Coastal Driving Causes Huge Rust Problem in Tesla Model S

A new video posted by Gruber Motor Company warns against owning a Tesla while living in a coastal city, as rust has proven to become a big problem. The rust present wasn’t found on the actual body of the Tesla vehicle, but on its battery pack. So much rust that Pete Gruber and his team of mechanics had a difficult time removing the battery pack cover from the Model S, as almost all the bolts would hardly move after the vehicles nine years of life.

According to the company, the 2012 Model S arrived from San Diego, CA with a main battery pack problem. The Model S had a range of just 17 miles when it arrived at the company’s facility, a huge drop from the 200 miles it originally was capable of. According to the video’s description, upon the removal of the battery pack, they discovered how badly the cover bolts were rusted.

Pete Gruber thought it was odd considering the bolts were under an intumescent fire suppression blanket. A device that, when exposed to flames or high temperatures, is meant to expanded in order to reduce fire risks in battery packs. In this case, it should’ve also been a preventative measure in protecting the bolts from salt air, thus eliminating the chances of rust. However, that doesn’t seem to be the case.

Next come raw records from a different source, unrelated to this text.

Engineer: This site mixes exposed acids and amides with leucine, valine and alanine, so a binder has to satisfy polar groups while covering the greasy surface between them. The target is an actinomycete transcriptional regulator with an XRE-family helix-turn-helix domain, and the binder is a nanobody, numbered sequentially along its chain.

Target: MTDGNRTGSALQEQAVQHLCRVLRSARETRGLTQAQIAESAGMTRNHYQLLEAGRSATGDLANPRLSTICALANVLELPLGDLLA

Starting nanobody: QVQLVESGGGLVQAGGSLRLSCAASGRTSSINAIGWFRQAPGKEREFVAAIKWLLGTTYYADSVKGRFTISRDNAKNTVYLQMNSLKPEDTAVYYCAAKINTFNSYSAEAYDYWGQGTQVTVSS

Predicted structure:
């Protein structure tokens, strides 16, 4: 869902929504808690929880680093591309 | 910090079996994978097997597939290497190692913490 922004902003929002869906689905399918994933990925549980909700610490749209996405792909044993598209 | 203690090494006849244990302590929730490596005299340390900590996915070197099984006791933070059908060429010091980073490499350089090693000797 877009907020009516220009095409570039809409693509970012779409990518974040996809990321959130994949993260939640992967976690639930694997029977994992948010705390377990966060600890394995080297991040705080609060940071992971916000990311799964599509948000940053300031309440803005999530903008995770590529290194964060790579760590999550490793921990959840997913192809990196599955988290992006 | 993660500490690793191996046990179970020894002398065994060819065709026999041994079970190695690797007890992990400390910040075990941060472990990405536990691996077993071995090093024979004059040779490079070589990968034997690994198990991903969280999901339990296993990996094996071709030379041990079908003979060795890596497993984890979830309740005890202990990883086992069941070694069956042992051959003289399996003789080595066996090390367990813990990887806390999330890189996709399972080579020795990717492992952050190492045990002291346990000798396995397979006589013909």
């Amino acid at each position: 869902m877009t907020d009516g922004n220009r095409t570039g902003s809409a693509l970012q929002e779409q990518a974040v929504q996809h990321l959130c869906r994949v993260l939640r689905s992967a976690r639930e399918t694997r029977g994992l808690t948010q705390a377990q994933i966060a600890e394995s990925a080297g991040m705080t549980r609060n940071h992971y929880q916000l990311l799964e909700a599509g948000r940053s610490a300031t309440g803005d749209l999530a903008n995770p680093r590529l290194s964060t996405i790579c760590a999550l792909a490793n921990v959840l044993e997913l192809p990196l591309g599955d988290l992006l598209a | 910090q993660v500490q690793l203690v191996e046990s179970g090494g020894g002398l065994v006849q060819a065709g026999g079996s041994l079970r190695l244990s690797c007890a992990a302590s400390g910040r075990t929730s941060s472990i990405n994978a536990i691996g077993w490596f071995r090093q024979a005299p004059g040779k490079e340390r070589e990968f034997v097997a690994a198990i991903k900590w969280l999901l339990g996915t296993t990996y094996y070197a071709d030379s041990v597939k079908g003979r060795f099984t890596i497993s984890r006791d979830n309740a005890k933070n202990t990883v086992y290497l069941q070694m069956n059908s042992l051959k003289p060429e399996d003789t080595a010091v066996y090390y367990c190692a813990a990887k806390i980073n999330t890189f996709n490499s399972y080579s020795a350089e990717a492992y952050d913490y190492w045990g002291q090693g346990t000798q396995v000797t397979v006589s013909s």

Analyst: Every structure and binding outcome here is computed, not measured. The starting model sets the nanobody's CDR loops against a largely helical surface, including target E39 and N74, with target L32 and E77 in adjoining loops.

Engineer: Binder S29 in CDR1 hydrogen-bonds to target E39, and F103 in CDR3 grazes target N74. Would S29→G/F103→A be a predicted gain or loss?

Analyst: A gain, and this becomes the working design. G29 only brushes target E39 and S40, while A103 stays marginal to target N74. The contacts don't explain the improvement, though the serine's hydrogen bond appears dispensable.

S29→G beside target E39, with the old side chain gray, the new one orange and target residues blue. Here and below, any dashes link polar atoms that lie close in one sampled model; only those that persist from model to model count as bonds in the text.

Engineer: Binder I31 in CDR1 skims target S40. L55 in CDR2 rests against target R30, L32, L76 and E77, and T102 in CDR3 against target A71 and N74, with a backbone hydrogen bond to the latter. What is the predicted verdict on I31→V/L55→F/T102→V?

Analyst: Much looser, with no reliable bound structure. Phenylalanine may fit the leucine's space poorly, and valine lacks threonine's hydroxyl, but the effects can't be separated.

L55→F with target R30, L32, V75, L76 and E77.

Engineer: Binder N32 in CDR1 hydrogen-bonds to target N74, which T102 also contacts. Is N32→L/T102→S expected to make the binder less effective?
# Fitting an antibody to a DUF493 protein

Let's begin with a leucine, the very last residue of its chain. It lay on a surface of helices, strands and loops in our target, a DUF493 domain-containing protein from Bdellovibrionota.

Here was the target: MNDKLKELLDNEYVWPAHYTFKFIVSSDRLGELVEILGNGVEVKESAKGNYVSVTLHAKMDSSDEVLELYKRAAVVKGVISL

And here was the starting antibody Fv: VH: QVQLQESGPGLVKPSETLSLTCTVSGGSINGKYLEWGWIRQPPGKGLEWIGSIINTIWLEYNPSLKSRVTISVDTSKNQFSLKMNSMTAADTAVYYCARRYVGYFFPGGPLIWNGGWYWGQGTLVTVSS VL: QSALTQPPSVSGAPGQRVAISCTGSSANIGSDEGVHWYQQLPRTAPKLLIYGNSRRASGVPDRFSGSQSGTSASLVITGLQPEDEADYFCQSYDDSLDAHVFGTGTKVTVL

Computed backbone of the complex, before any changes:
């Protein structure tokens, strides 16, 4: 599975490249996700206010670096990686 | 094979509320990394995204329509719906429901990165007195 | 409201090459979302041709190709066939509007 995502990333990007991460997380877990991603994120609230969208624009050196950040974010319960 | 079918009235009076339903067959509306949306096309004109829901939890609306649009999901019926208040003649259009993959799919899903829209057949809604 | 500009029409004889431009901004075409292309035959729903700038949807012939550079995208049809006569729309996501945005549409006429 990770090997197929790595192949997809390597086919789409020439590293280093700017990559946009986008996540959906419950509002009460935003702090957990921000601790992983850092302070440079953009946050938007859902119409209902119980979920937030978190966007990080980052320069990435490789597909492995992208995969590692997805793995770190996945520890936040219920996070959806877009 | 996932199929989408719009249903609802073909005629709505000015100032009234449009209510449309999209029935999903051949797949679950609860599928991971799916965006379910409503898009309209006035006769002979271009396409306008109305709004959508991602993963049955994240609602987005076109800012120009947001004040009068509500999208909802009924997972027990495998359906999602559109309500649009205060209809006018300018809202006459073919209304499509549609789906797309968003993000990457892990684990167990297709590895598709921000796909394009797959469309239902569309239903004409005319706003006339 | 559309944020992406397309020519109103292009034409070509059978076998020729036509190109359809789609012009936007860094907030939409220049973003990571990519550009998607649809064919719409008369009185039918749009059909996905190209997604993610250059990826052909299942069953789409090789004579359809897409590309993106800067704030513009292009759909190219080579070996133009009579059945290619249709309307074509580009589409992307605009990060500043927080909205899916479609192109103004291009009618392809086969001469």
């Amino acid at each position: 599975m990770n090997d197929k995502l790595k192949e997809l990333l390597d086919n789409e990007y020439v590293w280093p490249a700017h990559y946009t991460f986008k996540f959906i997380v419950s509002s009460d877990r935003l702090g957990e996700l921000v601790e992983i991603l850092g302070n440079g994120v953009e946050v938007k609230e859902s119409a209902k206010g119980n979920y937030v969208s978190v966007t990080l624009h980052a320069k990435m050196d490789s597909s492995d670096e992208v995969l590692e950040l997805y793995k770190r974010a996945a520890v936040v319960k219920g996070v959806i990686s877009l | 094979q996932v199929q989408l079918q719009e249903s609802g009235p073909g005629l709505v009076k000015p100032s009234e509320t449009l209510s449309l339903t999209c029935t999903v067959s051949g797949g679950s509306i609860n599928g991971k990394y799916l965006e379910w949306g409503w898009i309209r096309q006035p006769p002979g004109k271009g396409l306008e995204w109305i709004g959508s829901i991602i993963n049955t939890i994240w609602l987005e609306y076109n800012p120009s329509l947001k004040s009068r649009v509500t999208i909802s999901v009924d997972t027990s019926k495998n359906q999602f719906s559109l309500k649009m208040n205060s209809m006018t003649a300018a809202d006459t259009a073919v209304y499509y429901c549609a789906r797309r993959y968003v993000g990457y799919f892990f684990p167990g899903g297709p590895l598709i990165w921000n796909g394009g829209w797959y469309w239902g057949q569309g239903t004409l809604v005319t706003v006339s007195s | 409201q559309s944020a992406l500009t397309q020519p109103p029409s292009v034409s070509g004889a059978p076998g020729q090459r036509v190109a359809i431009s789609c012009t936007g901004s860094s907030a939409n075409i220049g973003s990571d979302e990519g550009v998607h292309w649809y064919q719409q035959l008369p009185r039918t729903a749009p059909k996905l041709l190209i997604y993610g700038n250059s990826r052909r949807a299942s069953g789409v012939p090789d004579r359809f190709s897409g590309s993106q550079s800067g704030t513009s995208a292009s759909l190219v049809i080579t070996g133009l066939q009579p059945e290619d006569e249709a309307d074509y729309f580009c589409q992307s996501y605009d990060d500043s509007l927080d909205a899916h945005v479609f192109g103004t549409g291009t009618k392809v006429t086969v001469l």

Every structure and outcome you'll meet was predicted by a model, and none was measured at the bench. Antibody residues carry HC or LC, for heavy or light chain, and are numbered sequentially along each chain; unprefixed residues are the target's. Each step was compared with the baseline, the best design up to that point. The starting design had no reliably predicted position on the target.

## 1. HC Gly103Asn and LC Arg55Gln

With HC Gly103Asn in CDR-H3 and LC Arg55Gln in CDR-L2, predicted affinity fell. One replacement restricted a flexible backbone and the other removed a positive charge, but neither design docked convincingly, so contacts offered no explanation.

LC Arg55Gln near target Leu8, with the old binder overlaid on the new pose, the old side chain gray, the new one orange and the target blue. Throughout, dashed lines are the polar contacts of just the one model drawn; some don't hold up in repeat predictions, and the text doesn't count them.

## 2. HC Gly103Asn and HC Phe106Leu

This led Pete Gruber to go public with this information and speak out on the safety risks Tesla battery packs could potentially face when being frequently being driven in coastal cities. An unusual claim against an automaker that is based in California.

According to Gruber the salt air consists of chloride ion migration, which is the cause of rust in iron components. He also mentioned that considering half of the population lives in a coastal area, Tesla should have opted for stainless steel bolts in the battery pack.

Gruber’s concern now lies with the thousands of other Tesla vehicles being driven in coastal cities, worried they might turn up in the same situation as the 2012 Model S.